Solution: Hybrid Fanout Approach
For Regular Users (< 1M followers):
- Fanout-on-Write (Push Model): Pre-generate feeds when posts are created
- When user posts, push to all followers' feed caches
- Pros: Fast feed loading (< 100ms)
- Cons: High write amplification, storage cost
For Celebrity Users (> 1M followers):
- Fanout-on-Read (Pull Model): Generate feed when user requests
- Query celebrity posts in real-time and merge with pre-generated feed
- Pros: Lower storage cost, no write amplification
- Cons: Higher latency for feed generation
Implementation:
def generate_feed(user_id):
# Get pre-computed feed from cache
regular_posts = redis.get(f"feed:{user_id}")
# Get celebrity posts in real-time
celebrity_following = get_celebrity_following(user_id)
celebrity_posts = get_recent_posts(celebrity_following, limit=10)
# Merge and rank
merged_feed = merge_and_rank(regular_posts, celebrity_posts)

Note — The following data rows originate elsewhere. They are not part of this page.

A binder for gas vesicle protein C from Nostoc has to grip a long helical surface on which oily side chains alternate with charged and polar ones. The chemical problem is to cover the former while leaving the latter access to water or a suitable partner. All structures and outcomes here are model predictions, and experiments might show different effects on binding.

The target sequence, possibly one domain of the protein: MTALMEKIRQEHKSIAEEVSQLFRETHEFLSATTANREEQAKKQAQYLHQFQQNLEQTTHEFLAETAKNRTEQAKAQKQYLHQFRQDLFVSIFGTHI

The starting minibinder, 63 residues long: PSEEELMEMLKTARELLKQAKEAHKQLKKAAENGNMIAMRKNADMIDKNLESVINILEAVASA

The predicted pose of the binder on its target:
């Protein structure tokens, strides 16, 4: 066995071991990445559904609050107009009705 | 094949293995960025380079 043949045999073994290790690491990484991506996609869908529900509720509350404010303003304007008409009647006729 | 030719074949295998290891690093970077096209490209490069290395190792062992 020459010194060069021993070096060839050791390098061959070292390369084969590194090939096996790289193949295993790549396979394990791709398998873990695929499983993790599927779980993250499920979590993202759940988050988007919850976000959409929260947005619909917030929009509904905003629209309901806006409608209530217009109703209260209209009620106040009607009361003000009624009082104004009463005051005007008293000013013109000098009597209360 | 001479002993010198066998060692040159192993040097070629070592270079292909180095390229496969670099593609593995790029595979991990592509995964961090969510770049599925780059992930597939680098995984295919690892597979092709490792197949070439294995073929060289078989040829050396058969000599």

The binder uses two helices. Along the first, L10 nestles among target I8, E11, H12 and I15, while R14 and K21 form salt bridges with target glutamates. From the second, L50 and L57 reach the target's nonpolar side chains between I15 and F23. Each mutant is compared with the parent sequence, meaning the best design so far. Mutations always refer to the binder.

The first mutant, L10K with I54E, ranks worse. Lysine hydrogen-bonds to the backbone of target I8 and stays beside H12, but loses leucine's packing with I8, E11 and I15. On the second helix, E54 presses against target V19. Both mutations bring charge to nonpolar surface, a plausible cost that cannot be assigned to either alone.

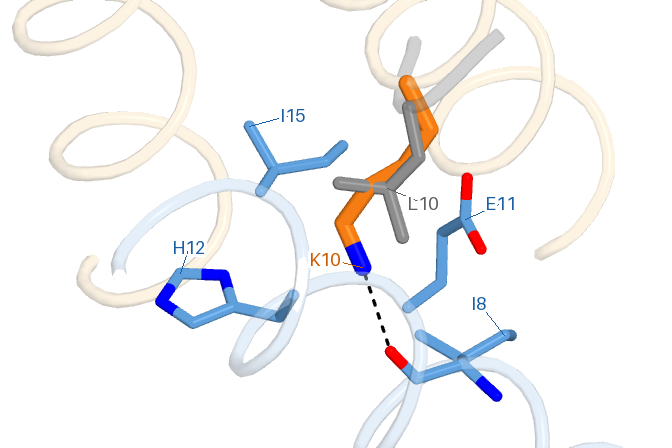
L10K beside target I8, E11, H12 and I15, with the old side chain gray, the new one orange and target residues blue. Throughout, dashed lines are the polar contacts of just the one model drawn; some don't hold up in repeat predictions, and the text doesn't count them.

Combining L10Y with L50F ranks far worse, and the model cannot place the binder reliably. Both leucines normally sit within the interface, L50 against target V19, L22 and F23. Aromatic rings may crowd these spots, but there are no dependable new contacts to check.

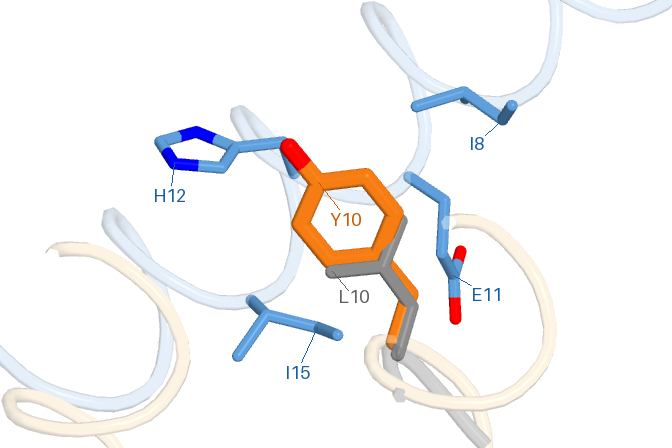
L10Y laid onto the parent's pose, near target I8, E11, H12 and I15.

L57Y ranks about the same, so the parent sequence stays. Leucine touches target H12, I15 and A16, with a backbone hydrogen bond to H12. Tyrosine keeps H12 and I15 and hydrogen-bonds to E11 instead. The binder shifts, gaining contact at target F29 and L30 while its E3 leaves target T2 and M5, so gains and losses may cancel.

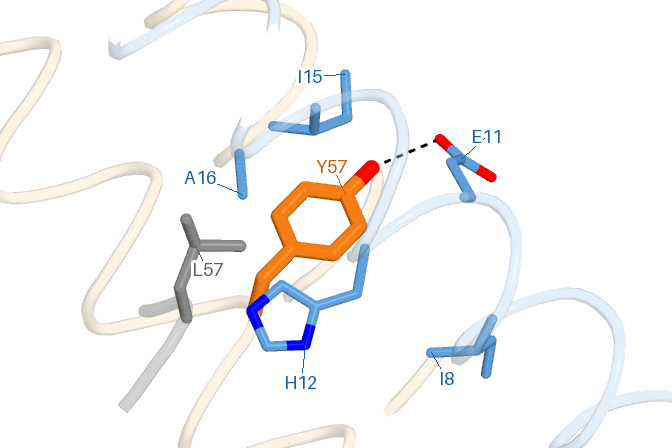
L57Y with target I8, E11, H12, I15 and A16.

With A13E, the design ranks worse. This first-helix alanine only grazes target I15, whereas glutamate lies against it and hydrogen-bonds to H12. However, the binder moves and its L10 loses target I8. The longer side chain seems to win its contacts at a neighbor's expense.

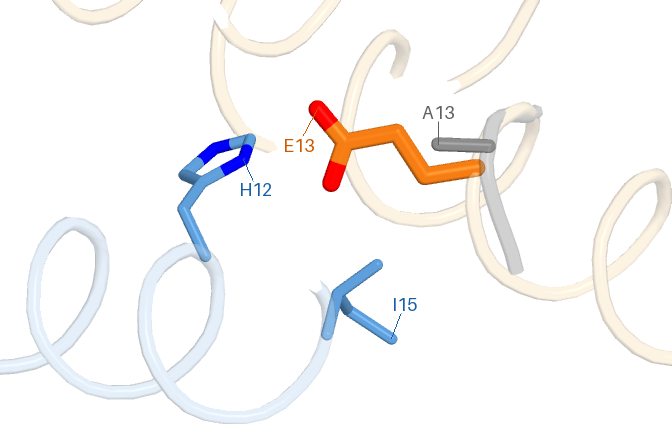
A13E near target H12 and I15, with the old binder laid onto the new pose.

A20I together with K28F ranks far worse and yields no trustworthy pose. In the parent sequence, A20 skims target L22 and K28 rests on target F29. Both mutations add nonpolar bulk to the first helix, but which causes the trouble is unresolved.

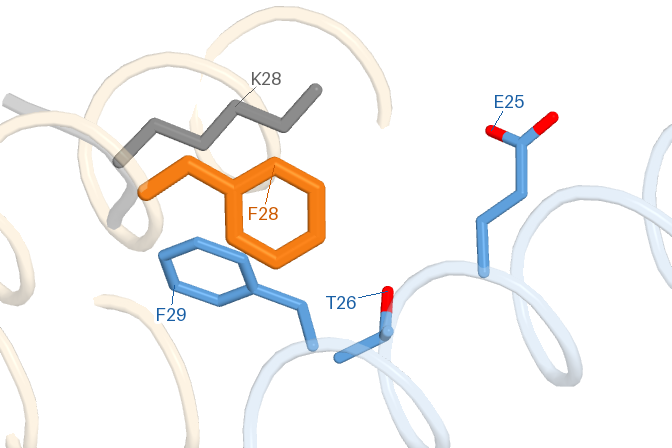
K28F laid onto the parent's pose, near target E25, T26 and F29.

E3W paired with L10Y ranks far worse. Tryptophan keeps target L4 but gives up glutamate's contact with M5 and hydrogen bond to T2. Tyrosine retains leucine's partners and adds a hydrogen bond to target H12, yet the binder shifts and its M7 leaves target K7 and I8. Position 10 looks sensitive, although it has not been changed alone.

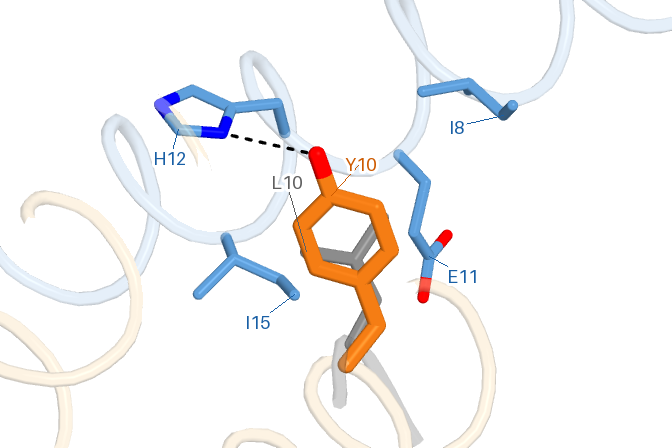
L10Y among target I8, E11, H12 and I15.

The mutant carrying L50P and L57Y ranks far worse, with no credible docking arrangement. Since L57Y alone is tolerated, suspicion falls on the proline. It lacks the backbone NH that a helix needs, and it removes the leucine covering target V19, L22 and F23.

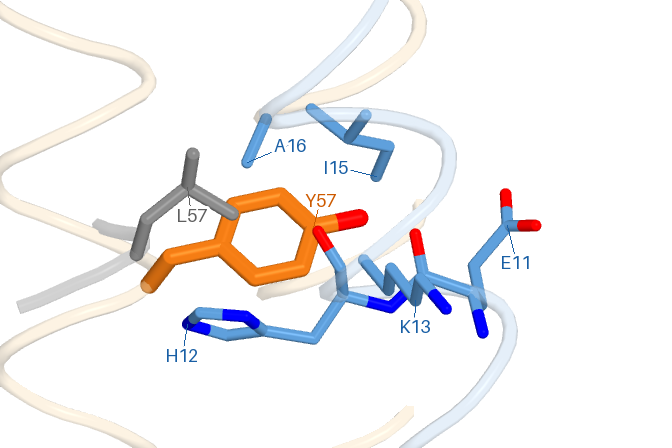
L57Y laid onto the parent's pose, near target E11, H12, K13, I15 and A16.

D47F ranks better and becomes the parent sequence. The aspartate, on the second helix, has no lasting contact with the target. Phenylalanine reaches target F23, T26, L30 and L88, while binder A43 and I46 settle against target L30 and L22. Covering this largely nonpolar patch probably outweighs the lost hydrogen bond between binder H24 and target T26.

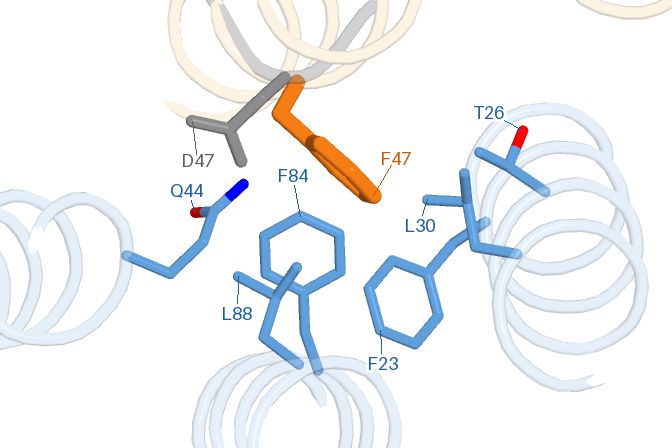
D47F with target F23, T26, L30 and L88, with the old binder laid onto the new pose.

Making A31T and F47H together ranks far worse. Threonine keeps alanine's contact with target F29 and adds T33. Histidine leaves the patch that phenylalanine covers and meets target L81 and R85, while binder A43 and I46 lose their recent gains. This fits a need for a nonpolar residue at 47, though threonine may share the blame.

return merged_feed[:20] # Return top 20
2. Image Storage and CDN Strategy
Challenge: Storing and serving petabytes of images globally with low latency.
Multi-tier Storage Strategy:
Tier 1: Hot Data (Recent posts, < 30 days)
- Store in multiple S3 regions with Cross-Region Replication
- Cached in CloudFront CDN with 24-hour TTL
- Image formats: Original, 1080p, 720p, 480p, thumbnail (150px)
Tier 2: Warm Data (30 days - 1 year)
- S3 Standard-IA (Infrequent Access)
- CDN cache on demand
Tier 3: Cold Data (> 1 year)
- S3 Glacier for cost optimization
- Longer retrieval time acceptable for old content
Image Processing Pipeline:
Upload → [Lambda] → [Resize/Compress] → [S3 Multi-format] → [CDN Distribution]
3. Database Scaling Strategy
Challenge: Handling billions of posts, likes, and relationships.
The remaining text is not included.